I picked up both How to Teach Relativity to Your Dog and How to Teach Physics to your Dog after the latter was the subject of a "The Big Idea" post on John Scalzi's Whatever blog. And while I suppose it might seem insulting: Dogs, after all, are not on the same level of comprehension as people for most things. But the conceit amused me far more than "The Idiot's Guide To..." or "...for Dummies", and then the writing style engaged me, and before I quite knew what hit me I was more than halfway through the book and -- though I wouldn't say my understanding is remotely complete -- found myself more than halfway through the book and reluctant to put it down to go to work.

"'It's all freaky and makes my head hurt.
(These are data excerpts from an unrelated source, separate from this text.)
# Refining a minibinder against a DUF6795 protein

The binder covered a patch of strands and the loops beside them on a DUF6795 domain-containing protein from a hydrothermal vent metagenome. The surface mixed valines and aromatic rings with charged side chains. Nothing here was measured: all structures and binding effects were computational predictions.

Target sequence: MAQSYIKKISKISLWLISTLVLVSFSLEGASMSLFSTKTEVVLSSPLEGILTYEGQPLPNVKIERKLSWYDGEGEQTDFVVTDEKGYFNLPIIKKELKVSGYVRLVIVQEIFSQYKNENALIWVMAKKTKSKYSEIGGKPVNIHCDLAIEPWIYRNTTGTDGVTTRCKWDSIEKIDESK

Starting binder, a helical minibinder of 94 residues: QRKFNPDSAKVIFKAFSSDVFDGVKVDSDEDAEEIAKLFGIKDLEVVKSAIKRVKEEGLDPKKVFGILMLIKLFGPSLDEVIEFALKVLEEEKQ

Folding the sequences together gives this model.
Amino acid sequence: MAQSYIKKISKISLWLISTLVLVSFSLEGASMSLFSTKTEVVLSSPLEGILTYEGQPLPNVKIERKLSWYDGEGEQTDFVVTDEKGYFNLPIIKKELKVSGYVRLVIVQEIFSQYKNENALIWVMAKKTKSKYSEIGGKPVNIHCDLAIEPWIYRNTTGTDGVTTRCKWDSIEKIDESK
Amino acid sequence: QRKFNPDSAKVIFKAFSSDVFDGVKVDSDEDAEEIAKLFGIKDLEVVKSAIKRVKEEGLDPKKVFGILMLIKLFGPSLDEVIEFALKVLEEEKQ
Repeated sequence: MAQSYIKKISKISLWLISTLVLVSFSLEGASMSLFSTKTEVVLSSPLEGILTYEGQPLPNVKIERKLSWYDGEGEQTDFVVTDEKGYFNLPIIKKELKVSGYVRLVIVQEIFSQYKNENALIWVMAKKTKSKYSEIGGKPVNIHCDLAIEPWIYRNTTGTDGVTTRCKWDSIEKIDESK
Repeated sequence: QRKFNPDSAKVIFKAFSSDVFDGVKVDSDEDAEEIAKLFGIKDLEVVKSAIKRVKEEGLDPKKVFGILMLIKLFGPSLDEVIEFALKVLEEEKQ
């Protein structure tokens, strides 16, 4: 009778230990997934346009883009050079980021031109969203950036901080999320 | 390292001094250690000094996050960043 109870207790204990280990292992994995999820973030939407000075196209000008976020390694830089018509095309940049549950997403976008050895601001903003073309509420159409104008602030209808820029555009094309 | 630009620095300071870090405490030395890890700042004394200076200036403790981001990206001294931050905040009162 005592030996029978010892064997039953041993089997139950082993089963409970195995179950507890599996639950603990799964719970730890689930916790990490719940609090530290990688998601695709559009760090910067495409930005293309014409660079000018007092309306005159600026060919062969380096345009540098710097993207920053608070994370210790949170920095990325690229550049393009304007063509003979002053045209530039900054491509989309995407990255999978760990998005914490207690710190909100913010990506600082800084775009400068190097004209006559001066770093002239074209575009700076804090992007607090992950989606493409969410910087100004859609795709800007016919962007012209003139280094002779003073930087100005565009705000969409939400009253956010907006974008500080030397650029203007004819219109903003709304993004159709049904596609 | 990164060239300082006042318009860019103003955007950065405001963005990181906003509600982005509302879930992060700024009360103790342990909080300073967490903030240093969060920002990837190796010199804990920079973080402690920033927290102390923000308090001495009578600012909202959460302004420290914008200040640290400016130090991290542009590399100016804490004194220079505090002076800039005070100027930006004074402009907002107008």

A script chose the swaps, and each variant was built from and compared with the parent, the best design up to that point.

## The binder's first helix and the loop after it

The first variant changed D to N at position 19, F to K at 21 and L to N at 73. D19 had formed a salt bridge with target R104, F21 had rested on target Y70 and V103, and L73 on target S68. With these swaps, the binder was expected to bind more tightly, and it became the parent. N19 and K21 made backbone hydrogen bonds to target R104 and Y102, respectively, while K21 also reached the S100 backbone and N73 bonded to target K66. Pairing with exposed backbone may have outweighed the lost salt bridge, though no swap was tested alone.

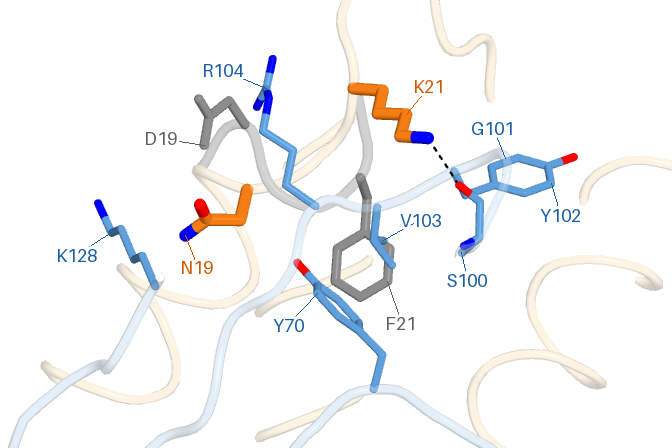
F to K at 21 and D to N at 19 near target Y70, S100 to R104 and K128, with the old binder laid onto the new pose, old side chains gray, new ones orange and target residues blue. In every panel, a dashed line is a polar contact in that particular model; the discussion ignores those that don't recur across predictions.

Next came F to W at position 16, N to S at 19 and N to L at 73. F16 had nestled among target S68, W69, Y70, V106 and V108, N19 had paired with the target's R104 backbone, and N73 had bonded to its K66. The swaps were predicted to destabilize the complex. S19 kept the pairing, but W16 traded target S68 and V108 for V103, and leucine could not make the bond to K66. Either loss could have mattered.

All the stuff I thought was fixed and unchanging is all different.'" (Loc 1394)

In his "Big Idea" piece, Orzel sums up what he wants the text to do thusly: "To a dog, the world is an endless source of surprise and wonder. [...] If you can put aside human preconceptions about what ought to happen, and work through the consequences[...], you can better appreciate the power and beauty of the theory." Keeping that in mind, I consider his work a success, and absolutely recommend both How to Teach Relativity to Your Dog and How to Teach Physics to your Dog as primers for anyone interested in physics or relativity – and anyone who understands the underlying concepts. Emmy's humorous stabs at using misunderstood portions of the concepts are the icing on the proverbial cake.

(Side note; links to amazon.com from this blog will also raise money for ACS, just like the main Cannonball Read blog. Links from Whatever will not.)